▸ Exercise directions:
In the records below, find every line that contains "trial" and list it.

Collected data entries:
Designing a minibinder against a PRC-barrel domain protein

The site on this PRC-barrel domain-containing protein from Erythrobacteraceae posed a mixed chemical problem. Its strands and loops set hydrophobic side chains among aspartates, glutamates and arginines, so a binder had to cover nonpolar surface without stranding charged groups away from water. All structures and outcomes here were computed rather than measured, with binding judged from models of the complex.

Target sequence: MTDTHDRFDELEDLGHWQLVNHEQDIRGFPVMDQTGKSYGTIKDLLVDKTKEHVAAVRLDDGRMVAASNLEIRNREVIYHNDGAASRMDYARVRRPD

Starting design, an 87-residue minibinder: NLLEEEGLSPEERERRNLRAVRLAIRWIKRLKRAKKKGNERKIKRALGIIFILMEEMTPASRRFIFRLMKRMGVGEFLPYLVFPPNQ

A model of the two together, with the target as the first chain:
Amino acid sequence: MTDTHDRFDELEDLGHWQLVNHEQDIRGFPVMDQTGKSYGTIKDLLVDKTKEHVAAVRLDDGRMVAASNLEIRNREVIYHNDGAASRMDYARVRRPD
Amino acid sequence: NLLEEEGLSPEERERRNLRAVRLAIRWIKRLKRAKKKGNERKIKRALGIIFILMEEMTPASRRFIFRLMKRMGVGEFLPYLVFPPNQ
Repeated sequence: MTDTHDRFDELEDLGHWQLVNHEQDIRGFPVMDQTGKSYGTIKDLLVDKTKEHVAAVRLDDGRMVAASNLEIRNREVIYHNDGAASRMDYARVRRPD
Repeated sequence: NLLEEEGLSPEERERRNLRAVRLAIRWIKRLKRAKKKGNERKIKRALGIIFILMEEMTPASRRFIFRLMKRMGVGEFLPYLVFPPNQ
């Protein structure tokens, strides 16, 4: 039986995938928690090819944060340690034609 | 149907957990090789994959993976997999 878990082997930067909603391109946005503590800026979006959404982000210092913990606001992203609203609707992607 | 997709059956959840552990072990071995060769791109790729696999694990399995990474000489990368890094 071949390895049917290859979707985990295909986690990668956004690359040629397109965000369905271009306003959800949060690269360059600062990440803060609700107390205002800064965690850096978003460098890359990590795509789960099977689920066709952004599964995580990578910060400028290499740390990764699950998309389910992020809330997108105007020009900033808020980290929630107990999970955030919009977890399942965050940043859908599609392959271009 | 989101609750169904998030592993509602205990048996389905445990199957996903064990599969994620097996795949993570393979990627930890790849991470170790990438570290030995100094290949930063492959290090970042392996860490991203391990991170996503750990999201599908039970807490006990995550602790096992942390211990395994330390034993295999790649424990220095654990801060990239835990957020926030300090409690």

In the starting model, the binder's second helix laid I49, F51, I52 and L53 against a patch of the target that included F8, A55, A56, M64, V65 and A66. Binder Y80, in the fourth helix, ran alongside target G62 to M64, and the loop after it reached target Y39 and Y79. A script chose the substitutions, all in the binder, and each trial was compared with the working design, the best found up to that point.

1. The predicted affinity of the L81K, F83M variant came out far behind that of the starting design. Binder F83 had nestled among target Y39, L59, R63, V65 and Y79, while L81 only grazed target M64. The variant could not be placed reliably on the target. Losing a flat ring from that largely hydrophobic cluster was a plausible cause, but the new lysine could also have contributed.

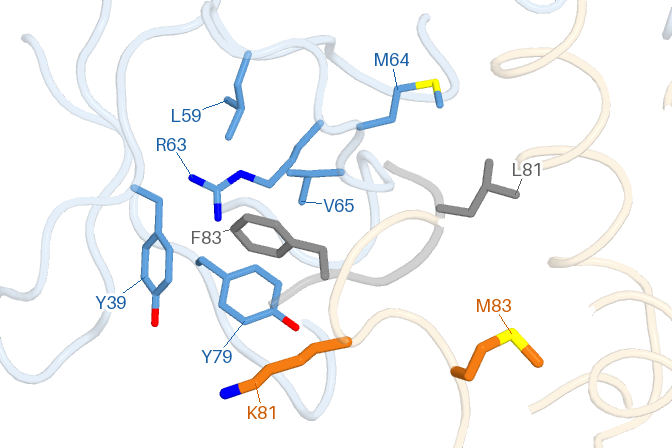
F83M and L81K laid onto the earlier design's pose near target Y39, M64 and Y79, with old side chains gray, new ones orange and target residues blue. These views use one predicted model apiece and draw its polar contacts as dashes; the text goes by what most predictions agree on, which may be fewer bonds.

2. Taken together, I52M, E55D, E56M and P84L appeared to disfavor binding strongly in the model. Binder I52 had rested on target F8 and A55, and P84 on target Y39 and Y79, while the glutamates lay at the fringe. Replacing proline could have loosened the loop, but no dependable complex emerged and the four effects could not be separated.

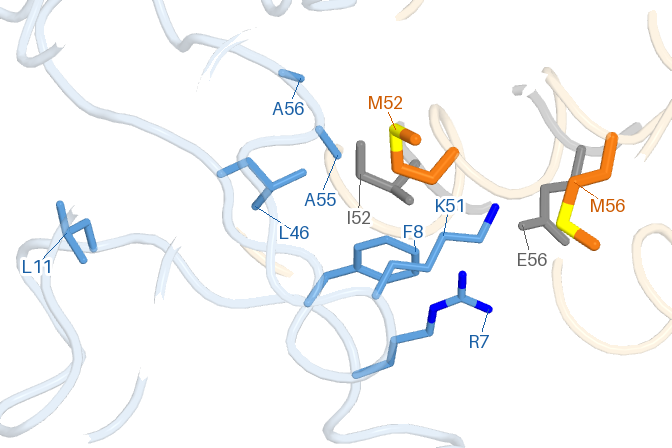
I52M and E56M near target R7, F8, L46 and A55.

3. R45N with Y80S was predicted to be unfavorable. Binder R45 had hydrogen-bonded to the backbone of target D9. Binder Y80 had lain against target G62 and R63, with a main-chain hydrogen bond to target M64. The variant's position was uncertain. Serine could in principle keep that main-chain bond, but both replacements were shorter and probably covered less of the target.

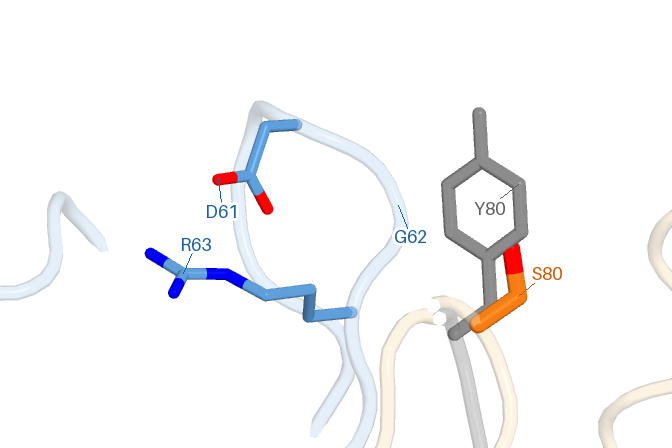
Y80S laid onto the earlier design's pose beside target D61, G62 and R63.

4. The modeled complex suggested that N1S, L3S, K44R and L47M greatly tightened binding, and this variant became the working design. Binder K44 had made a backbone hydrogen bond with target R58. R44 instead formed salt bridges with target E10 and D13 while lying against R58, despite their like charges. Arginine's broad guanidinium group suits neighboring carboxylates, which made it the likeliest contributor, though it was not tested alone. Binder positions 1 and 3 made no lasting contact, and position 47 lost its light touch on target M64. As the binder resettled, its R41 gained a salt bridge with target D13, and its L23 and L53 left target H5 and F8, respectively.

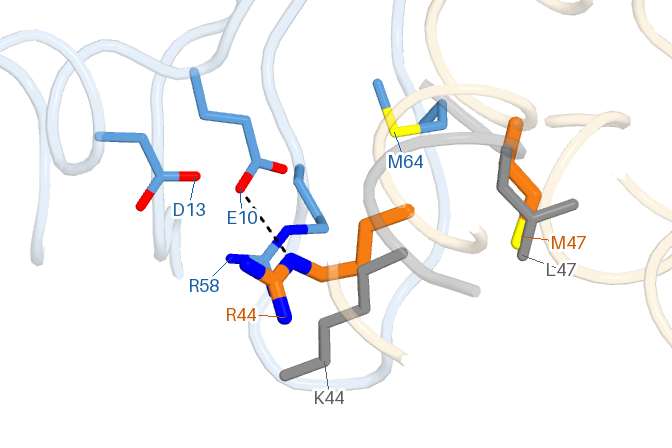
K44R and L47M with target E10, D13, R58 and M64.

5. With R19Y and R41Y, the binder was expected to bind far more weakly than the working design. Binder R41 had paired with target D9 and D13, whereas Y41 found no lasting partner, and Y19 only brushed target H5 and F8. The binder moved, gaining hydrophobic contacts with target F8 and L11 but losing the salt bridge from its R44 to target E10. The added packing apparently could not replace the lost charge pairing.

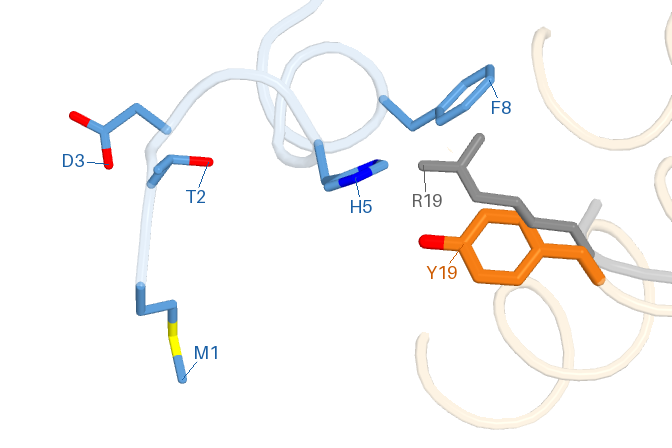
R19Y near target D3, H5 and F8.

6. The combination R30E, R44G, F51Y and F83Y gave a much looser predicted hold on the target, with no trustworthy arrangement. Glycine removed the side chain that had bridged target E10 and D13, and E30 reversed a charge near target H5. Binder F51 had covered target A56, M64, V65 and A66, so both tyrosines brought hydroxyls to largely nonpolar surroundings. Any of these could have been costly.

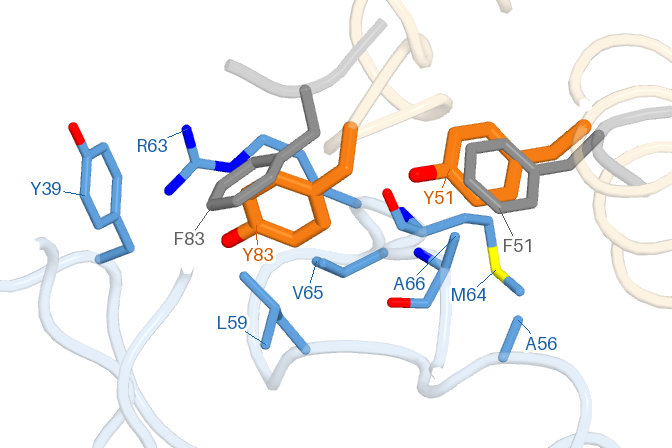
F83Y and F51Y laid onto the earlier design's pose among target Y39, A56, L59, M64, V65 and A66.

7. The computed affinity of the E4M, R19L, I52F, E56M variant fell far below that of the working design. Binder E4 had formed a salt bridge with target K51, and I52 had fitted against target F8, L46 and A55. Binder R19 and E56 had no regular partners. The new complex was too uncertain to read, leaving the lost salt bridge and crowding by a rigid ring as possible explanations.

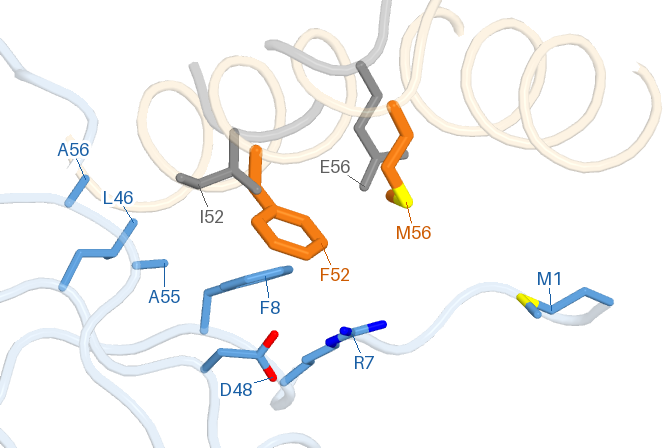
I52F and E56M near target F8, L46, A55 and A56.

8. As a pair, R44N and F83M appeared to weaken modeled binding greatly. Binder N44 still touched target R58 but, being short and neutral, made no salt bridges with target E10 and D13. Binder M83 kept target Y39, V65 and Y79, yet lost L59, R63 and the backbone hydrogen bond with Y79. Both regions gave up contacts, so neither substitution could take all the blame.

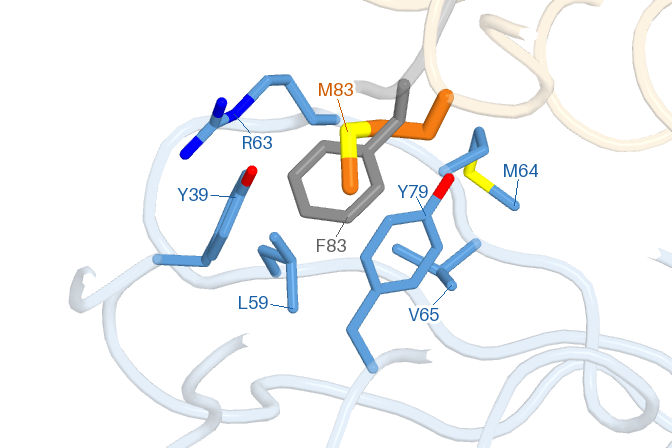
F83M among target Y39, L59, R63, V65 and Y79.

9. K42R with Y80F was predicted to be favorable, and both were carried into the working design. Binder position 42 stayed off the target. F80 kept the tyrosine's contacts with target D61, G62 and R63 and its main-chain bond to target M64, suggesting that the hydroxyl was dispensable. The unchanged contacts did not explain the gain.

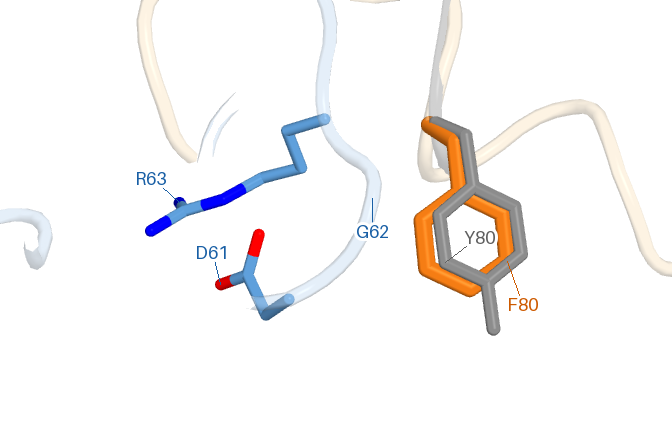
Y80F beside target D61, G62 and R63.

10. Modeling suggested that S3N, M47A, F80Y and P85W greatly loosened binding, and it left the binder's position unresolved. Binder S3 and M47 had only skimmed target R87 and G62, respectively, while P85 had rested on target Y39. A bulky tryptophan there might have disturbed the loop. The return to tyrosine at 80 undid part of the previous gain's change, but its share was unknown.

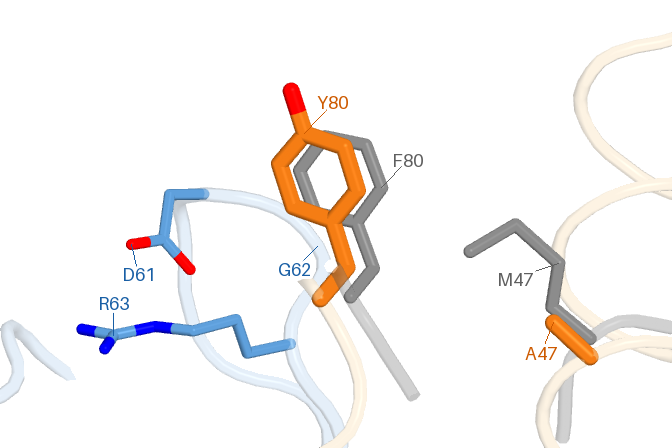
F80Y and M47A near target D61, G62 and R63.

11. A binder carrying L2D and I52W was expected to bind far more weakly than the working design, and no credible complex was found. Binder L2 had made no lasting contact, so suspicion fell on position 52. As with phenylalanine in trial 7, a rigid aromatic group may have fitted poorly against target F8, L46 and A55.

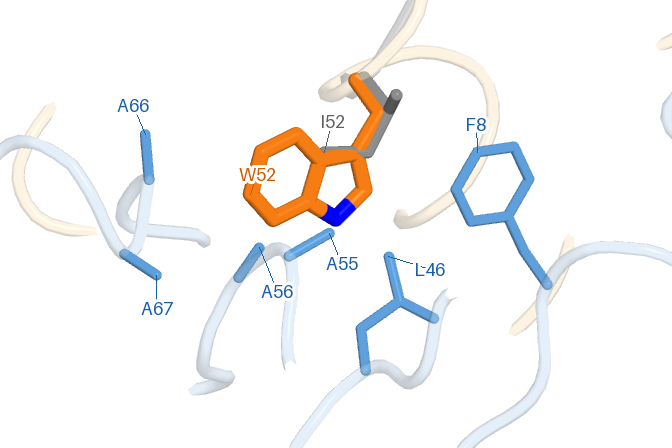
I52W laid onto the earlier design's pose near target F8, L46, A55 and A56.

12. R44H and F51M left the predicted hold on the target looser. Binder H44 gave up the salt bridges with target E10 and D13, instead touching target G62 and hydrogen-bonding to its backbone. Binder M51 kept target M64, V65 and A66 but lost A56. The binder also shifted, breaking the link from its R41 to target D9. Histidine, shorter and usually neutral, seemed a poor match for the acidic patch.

▸ Completed task:
In the starting model, the binder's second helix laid I49, F51, I52 and L53 against a patch of the target that included F8, A55, A56, M64, V65 and A66. Binder Y80, in the fourth helix, ran alongside target G62 to M64, and the loop after it reached target Y39 and Y79. A script chose the substitutions, all in the binder, and each trial was compared with the working design, the best found up to that point.
11. A binder carrying L2D and I52W was expected to bind far more weakly than the working design, and no credible complex was found. Binder L2 had made no lasting contact, so suspicion fell on position 52. As with phenylalanine in trial 7, a rigid aromatic group may have fitted poorly against target F8, L46 and A55.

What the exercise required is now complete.